Required action - Every line of the listing below from the one with "## Round 2: D50E+I57T+R106Y" up to and including the one with "E50D shortens the" should be retyped exactly, and nothing else; pictures are not part of the copy.
------------
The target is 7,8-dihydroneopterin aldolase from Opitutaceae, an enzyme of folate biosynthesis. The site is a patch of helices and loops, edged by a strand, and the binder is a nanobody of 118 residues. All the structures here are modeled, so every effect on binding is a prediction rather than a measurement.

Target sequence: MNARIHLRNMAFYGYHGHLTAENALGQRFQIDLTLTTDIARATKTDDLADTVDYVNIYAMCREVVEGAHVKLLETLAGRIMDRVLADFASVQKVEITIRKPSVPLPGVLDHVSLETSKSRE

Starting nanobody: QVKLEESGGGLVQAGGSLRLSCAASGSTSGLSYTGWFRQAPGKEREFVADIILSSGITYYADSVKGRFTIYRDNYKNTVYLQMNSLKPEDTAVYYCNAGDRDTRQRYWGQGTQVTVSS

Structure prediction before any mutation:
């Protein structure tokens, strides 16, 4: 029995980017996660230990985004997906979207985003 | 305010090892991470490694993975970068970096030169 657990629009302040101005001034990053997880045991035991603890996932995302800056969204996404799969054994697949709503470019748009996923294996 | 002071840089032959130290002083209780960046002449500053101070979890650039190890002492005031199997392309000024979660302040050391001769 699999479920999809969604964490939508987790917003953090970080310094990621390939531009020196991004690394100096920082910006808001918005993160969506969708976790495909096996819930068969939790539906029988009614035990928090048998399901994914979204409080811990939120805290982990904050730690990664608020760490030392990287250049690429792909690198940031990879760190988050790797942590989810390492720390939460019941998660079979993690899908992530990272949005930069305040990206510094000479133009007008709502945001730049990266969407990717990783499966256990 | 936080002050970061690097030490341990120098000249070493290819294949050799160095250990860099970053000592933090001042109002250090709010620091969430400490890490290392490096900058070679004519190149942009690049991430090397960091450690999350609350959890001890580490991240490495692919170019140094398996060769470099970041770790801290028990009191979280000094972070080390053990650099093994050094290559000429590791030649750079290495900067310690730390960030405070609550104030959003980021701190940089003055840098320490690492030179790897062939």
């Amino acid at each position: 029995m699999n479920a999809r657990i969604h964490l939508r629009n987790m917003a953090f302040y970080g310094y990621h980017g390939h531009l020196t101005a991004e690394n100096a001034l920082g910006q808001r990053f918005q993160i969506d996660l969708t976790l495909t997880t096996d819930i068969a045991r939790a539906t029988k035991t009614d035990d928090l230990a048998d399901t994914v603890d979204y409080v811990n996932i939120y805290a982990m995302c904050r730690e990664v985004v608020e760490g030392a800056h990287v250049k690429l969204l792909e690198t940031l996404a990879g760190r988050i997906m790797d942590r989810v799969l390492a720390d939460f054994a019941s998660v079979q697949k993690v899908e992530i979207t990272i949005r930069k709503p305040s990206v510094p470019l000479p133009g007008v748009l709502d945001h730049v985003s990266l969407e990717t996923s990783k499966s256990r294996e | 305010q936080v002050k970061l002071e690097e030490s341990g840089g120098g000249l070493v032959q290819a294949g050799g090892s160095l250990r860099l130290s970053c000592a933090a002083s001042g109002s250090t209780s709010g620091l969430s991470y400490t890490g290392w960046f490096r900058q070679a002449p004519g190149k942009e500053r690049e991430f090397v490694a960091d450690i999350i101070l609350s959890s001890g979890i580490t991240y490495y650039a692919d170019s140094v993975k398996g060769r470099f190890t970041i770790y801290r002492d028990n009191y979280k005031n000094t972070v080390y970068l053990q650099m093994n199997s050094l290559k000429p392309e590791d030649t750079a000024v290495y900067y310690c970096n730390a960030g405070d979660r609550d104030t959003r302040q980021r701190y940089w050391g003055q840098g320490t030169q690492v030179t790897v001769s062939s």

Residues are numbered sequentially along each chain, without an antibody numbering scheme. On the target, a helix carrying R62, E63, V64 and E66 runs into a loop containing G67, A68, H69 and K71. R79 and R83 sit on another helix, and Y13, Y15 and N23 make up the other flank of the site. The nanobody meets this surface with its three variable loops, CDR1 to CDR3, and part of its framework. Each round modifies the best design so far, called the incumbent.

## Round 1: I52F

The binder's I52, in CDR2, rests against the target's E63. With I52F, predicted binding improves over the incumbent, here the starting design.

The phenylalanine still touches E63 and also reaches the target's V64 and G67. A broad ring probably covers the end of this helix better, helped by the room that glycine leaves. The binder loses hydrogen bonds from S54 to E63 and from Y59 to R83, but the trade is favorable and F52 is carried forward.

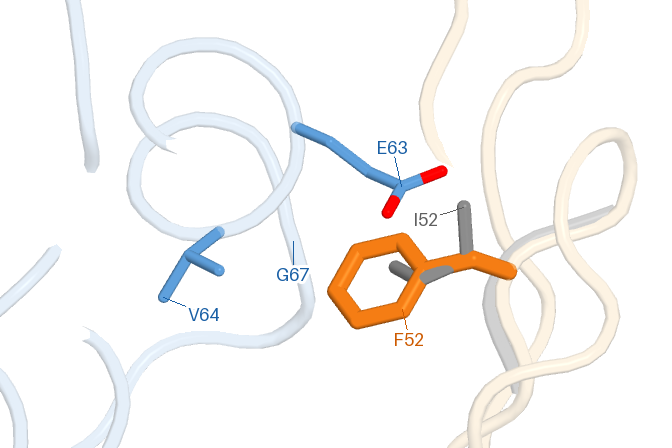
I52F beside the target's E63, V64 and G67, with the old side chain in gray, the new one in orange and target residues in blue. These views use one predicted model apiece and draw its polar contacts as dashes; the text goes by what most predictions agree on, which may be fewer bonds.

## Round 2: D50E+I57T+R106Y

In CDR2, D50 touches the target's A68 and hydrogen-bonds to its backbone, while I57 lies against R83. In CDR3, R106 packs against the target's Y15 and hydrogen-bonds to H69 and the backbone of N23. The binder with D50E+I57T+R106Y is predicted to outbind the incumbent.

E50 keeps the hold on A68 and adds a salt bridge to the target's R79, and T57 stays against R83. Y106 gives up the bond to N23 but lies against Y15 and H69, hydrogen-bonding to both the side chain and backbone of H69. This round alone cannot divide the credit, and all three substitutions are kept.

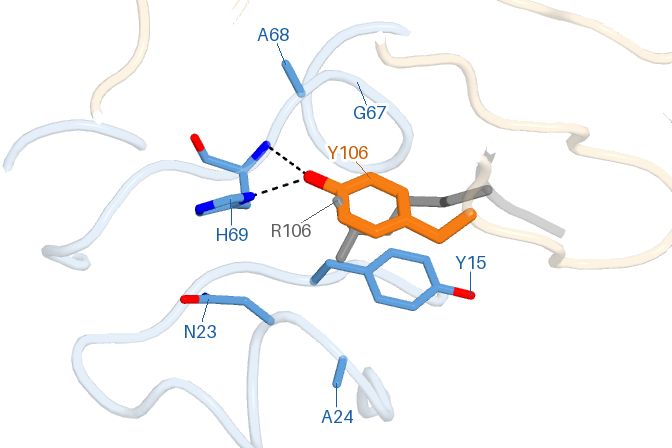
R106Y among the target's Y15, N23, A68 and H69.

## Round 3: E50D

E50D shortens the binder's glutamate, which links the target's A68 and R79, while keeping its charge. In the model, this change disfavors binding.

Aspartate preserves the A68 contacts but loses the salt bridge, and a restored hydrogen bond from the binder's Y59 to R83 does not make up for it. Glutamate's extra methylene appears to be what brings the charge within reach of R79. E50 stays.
------------
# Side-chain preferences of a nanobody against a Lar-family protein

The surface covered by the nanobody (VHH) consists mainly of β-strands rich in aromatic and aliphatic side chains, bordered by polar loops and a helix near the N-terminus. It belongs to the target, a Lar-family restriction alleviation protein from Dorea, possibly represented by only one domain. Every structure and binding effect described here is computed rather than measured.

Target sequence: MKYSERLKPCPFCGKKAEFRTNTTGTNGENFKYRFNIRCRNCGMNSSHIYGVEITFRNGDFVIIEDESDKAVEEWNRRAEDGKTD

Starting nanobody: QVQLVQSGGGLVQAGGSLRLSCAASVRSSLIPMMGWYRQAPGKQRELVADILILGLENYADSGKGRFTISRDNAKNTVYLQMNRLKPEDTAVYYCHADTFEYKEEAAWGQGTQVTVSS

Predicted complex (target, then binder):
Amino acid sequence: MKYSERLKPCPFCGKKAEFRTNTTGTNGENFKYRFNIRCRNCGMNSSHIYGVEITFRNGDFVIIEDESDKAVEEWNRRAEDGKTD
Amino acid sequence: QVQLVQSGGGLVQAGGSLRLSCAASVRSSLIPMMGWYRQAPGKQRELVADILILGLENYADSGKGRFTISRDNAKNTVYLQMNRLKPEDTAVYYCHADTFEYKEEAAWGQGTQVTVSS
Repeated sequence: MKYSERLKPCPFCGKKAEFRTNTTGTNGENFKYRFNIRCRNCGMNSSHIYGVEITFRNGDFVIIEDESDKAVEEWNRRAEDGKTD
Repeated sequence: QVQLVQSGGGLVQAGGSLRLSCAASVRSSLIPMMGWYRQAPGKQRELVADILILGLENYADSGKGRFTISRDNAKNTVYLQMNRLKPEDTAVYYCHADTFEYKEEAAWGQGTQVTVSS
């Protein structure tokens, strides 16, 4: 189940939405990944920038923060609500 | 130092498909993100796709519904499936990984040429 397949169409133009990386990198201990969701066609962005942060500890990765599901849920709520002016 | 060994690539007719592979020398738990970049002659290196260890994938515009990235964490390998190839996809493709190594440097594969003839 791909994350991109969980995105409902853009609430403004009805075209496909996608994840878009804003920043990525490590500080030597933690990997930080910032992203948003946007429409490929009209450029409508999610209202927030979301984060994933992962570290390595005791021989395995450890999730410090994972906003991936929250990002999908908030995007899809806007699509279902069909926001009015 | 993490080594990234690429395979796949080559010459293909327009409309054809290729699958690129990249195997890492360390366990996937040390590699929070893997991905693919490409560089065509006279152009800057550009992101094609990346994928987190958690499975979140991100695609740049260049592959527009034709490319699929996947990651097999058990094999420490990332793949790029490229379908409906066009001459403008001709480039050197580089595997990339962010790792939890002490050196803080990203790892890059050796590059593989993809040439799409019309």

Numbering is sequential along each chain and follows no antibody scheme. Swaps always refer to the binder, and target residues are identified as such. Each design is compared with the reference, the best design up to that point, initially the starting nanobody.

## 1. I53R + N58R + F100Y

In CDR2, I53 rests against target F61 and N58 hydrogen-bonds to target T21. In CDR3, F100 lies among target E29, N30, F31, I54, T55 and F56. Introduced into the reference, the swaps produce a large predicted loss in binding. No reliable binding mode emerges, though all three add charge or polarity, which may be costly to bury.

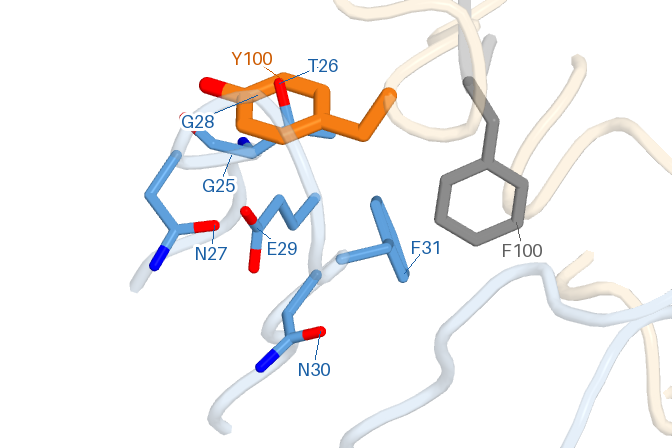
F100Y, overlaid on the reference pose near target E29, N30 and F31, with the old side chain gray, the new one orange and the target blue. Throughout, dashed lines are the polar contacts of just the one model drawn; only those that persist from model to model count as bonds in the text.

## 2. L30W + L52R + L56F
------------
Solved exercise -
## Round 2: D50E+I57T+R106Y

In CDR2, D50 touches the target's A68 and hydrogen-bonds to its backbone, while I57 lies against R83. In CDR3, R106 packs against the target's Y15 and hydrogen-bonds to H69 and the backbone of N23. The binder with D50E+I57T+R106Y is predicted to outbind the incumbent.

E50 keeps the hold on A68 and adds a salt bridge to the target's R79, and T57 stays against R83. Y106 gives up the bond to N23 but lies against Y15 and H69, hydrogen-bonding to both the side chain and backbone of H69. This round alone cannot divide the credit, and all three substitutions are kept.

R106Y among the target's Y15, N23, A68 and H69.

## Round 3: E50D

E50D shortens the binder's glutamate, which links the target's A68 and R79, while keeping its charge. In the model, this change disfavors binding.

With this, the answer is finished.